(Bloomberg) -- Global central banks mustn’t let up on raising interest rates until it’s absolutely clear that inflation is durably retreating, according to a senior International Monetary Fund official.

While headline consumer-price growth has receded in many countries after a drop in energy costs, underlying pressures may not yet have peaked, Tobias Adrian, director of its monetary and capital markets department, said in an interview. 

That means the risks of not doing enough are still higher than raising too much, he added.

“Central banks’ first order of business remains to get inflation back to target,” Adrian said. “Staying the course and continuing with tightening is certainly what we want to see.”

Decisions are looming this week from the Federal Reserve, the Bank of England and the European Central Bank, and officials from all three have stressed that they’re not yet done raising rates, even if the pace of increases may slow. Economists expect a quarter-point hike in the US and half-point steps in the UK and the euro zone.

“We’re very comfortable with what central banks are saying and doing, and worry a bit about market optimism and the easing of financial conditions,” said Adrian. “Markets have taken a fairly optimistic view on inflation going forward.”

Bond yields from the US to Europe have dropped since late last year, signaling confidence that policymakers are getting closer to achieving their goals.

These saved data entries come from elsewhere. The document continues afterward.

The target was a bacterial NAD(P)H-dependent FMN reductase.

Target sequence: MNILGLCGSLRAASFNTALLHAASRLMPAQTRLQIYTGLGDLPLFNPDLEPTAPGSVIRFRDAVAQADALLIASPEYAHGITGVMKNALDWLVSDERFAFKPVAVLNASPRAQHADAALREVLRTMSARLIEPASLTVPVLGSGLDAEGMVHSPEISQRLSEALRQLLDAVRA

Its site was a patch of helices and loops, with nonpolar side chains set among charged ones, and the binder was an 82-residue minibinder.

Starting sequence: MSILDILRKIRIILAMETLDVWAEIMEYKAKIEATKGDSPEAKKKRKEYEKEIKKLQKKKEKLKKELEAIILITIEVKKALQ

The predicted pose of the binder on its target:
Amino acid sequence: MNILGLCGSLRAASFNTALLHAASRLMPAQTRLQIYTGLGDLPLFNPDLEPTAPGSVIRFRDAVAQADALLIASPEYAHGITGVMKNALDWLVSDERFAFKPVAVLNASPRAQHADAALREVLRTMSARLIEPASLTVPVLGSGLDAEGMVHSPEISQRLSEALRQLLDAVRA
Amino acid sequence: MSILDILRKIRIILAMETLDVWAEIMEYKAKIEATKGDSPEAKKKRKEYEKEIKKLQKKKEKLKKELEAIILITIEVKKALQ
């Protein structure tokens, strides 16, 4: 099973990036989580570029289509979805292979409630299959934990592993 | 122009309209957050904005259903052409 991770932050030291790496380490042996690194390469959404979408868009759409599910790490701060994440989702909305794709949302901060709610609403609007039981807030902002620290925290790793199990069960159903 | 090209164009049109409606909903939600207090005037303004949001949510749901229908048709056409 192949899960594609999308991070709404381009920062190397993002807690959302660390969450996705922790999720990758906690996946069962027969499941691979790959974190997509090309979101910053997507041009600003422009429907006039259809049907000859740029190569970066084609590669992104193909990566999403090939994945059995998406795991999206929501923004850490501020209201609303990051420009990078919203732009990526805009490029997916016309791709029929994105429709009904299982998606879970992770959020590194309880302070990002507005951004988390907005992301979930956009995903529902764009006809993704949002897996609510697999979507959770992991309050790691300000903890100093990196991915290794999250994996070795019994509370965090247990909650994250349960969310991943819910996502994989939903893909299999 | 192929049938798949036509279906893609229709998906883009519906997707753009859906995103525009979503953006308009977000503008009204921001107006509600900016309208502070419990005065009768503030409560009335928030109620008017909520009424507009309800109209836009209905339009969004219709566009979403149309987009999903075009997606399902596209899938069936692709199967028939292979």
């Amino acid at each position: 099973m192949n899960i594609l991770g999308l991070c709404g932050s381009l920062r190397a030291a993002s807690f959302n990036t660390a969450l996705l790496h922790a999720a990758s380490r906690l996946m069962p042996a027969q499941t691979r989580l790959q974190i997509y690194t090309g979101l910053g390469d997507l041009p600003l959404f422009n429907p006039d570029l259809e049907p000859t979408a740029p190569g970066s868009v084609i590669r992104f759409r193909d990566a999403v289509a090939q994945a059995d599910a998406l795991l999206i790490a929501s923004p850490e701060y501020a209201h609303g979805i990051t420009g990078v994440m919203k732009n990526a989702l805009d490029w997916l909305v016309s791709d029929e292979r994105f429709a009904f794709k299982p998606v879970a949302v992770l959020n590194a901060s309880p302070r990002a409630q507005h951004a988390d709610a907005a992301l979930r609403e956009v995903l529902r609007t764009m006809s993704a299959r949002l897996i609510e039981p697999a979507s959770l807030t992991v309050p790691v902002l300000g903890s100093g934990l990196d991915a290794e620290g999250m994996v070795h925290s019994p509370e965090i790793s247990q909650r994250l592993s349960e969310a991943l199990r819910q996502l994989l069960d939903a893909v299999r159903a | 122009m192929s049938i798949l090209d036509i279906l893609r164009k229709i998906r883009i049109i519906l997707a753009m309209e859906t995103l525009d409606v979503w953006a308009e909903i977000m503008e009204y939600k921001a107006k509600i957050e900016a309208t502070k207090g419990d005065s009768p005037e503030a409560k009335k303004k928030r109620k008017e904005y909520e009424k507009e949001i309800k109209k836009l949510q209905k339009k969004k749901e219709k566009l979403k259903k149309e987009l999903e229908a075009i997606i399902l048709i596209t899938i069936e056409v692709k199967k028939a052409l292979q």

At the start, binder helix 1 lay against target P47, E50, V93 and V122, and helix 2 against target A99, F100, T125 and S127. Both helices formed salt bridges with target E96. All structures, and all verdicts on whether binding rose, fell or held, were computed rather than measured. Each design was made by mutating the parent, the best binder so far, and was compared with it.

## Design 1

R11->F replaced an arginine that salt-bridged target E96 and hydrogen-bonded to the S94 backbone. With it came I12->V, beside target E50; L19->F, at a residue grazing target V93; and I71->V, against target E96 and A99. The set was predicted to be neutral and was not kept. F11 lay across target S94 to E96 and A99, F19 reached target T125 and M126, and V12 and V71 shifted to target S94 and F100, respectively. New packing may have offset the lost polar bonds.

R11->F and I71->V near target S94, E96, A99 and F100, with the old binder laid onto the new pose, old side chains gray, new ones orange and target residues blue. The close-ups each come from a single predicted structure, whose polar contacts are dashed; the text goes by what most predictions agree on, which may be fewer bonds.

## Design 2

A slowdown in the economy is feeding that sentiment.

“What’s priced in is that inflation will be close to target in a year — of course there’s a lot of upside risk to that,” said Adrian, who is a former official at the New York Fed. “Optimism that a small slowdown will be accompanied by a significant fall in inflation is a conundrum for central banks. The risk that inflation will be higher for longer is there.”

The IMF lifted its outlook for global inflation on Tuesday and now predicts it will slow from 8.8% in 2022 to 6.6% this year and 4.3% in 2024 — rates that are still above levels recorded before the pandemic. It didn’t offer an update for price trends in individual economies.

The Washington-based lender said signs are emerging that policy tightening is starting to cool demand and inflation, though the full impact is unlike to be seen until next year. 

“Until inflation has come down in a durable, lasting manner, central banks still need to tighten,” Adrian said.